Research
Published 22 March 2018Unexpected visitors - how the 2017 Dunedin Kelp Rafts came to New Zealand

A University of Otago study investigating the effects of major storms on marine species by studying the sub-antarctic kelp rafts has been published this week in the British interdisciplinary "Journal of the Royal Society Interface"
An unusual amount of storm activity in southern New Zealand over the past 12 months provided fresh new insight into how extreme weather events can have an impact on marine biology.
The University of Otago team, led by the Department of Zoology’s Professor Jon Waters, used DNA and geological evidence to establish the origins of kelp rafts driven onshore by cyclonic winds in April and July, 2017.
After the storm on 21 July, numerous kelp rafts were driven onto beaches surrounding Dunedin and have come all the way from the remote sub-Antarctic Macquarie Island, well over 1000 km away from coastal Dunedin.
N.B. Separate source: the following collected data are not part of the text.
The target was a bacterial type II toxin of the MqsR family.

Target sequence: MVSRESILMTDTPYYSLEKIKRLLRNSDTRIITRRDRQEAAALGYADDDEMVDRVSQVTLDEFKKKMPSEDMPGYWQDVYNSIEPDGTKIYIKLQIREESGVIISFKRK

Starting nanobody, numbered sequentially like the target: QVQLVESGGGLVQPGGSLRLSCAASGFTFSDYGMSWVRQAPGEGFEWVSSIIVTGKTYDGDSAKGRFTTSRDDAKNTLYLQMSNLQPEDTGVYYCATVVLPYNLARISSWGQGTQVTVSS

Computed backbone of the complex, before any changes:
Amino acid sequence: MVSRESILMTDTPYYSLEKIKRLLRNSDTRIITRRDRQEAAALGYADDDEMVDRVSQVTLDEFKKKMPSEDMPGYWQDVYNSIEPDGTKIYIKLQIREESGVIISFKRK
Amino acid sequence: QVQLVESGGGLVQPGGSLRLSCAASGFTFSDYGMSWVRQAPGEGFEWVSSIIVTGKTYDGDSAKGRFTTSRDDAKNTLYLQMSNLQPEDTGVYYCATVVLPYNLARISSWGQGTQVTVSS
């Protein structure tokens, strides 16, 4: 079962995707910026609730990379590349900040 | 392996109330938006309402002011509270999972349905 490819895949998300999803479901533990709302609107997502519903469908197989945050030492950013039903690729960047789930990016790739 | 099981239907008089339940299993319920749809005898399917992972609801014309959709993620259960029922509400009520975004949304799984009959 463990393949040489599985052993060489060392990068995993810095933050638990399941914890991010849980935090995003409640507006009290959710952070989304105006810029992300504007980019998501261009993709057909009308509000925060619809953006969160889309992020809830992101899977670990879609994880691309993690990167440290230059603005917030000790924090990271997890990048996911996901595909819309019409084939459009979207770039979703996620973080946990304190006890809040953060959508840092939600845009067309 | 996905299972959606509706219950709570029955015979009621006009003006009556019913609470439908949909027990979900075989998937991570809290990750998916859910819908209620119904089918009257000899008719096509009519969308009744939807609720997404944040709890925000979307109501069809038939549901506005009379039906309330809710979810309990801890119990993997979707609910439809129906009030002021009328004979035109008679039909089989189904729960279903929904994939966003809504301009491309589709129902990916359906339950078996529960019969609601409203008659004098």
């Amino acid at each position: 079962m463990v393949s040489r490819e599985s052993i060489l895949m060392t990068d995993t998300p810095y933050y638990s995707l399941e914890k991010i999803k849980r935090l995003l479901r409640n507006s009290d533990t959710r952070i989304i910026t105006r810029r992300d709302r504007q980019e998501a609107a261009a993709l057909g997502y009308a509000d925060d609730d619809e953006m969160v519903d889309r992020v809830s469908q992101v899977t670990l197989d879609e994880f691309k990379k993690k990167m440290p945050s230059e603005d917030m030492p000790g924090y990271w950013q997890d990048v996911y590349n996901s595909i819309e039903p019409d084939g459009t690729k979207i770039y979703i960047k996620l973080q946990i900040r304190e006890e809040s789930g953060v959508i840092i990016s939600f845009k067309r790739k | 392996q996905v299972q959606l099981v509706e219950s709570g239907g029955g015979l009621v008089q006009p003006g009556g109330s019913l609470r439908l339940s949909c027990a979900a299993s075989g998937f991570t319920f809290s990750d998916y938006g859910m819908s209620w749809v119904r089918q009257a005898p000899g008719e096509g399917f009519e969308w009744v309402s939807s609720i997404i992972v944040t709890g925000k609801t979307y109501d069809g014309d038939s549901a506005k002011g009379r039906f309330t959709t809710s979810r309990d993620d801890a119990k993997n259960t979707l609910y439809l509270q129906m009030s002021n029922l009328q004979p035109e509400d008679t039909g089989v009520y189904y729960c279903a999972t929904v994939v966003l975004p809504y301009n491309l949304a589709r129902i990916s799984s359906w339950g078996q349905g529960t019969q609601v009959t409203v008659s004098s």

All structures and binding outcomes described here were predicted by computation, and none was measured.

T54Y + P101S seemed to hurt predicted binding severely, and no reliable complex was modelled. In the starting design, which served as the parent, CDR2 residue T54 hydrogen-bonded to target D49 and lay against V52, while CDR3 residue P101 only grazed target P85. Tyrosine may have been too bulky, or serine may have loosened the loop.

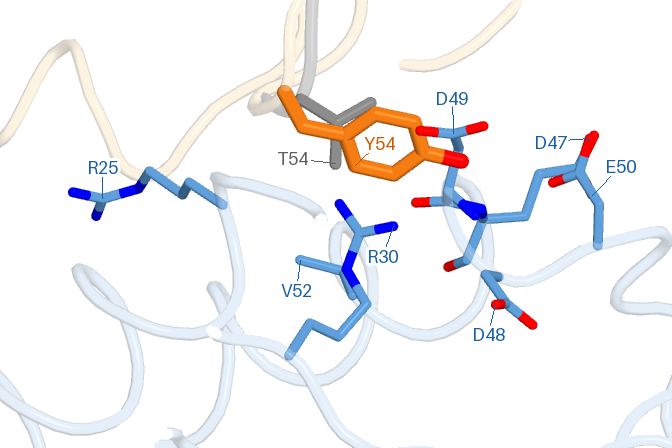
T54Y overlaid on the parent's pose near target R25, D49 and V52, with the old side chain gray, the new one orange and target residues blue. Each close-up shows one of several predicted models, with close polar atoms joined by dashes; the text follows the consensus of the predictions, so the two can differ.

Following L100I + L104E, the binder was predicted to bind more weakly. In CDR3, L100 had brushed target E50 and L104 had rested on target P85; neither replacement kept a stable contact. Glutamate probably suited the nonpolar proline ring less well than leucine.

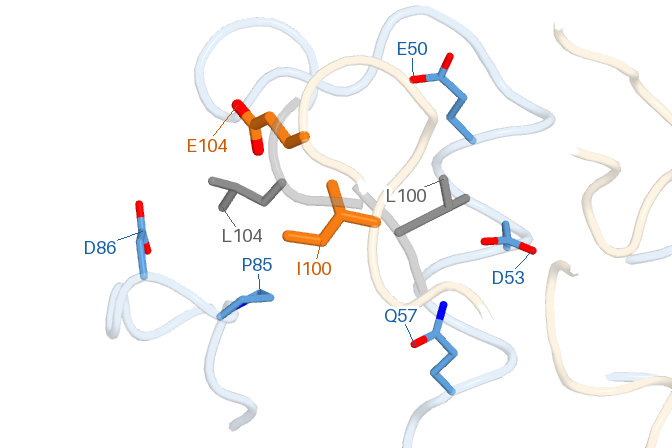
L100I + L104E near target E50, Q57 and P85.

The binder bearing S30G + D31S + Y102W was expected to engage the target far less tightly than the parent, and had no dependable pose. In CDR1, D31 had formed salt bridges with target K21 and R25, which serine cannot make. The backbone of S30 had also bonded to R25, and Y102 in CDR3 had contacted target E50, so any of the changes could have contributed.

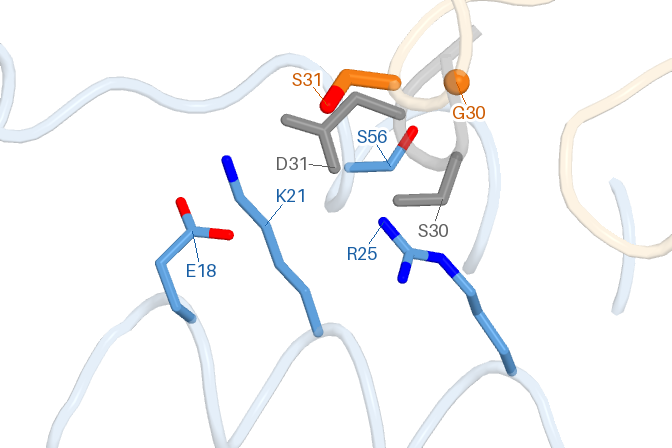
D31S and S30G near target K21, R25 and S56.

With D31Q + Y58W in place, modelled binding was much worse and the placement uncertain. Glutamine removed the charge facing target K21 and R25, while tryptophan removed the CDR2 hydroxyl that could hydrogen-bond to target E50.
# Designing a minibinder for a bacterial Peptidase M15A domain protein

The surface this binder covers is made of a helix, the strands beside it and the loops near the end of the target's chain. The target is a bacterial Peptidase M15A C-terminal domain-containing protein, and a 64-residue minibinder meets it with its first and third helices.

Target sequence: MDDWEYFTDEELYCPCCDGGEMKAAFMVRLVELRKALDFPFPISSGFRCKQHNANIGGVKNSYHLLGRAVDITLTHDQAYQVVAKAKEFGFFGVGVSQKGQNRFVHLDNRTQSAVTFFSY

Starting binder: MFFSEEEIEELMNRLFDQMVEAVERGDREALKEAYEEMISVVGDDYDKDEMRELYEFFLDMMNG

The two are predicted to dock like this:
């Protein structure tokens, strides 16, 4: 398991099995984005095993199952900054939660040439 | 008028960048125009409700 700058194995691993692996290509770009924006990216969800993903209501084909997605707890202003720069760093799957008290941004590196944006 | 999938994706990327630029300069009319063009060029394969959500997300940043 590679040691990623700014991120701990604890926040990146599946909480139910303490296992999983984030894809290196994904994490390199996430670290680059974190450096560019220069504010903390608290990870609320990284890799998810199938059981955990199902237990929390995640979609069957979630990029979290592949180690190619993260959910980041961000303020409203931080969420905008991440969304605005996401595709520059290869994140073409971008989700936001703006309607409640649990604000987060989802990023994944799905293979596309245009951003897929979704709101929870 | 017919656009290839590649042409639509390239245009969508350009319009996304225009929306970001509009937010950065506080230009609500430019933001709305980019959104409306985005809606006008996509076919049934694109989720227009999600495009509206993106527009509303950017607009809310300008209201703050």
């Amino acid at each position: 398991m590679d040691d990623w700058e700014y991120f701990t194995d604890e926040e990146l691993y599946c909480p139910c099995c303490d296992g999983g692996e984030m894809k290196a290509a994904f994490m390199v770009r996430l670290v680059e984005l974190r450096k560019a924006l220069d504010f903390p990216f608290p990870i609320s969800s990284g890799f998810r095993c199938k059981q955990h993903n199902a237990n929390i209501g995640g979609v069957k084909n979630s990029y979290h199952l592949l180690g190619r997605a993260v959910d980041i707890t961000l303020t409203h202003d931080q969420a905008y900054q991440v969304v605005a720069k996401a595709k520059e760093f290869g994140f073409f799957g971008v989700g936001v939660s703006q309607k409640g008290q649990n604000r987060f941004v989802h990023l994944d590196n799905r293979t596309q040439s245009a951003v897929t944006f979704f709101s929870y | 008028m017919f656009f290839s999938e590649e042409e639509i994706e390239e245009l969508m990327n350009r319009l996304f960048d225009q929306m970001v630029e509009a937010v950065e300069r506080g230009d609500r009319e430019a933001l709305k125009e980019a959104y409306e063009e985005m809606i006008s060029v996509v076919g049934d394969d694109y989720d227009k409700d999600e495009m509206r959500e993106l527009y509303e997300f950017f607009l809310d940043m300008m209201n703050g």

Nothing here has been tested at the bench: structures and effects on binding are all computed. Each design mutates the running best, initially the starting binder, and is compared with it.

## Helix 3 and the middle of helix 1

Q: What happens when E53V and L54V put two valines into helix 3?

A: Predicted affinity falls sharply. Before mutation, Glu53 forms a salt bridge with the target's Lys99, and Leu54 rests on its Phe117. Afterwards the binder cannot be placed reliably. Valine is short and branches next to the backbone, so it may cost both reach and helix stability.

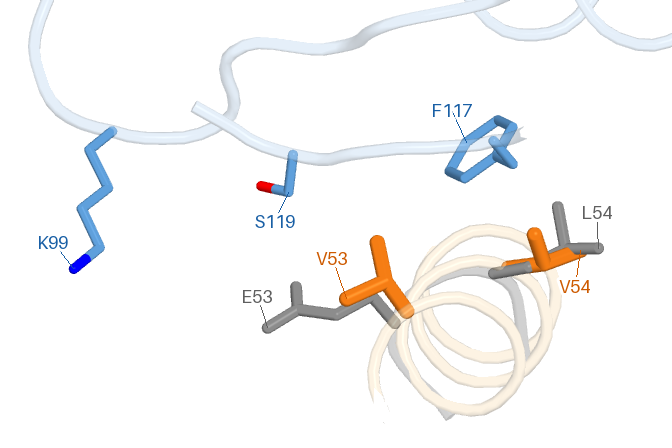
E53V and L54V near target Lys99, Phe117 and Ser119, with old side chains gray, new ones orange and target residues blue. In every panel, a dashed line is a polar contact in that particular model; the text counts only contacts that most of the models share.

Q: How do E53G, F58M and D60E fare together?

The unusually strong southerly winds in the storm drove these rafts north, across the Subtropical Front - a major ocean barrier, allowing them to reach mainland New Zealand.
Video courtesy of the University of Otago
As the rafts travelled from so far away, several of them carried rare and unexpected passengers with them including several rocky shore species of limpets and chitons that travelled with the rafts for over 1200km across the sea.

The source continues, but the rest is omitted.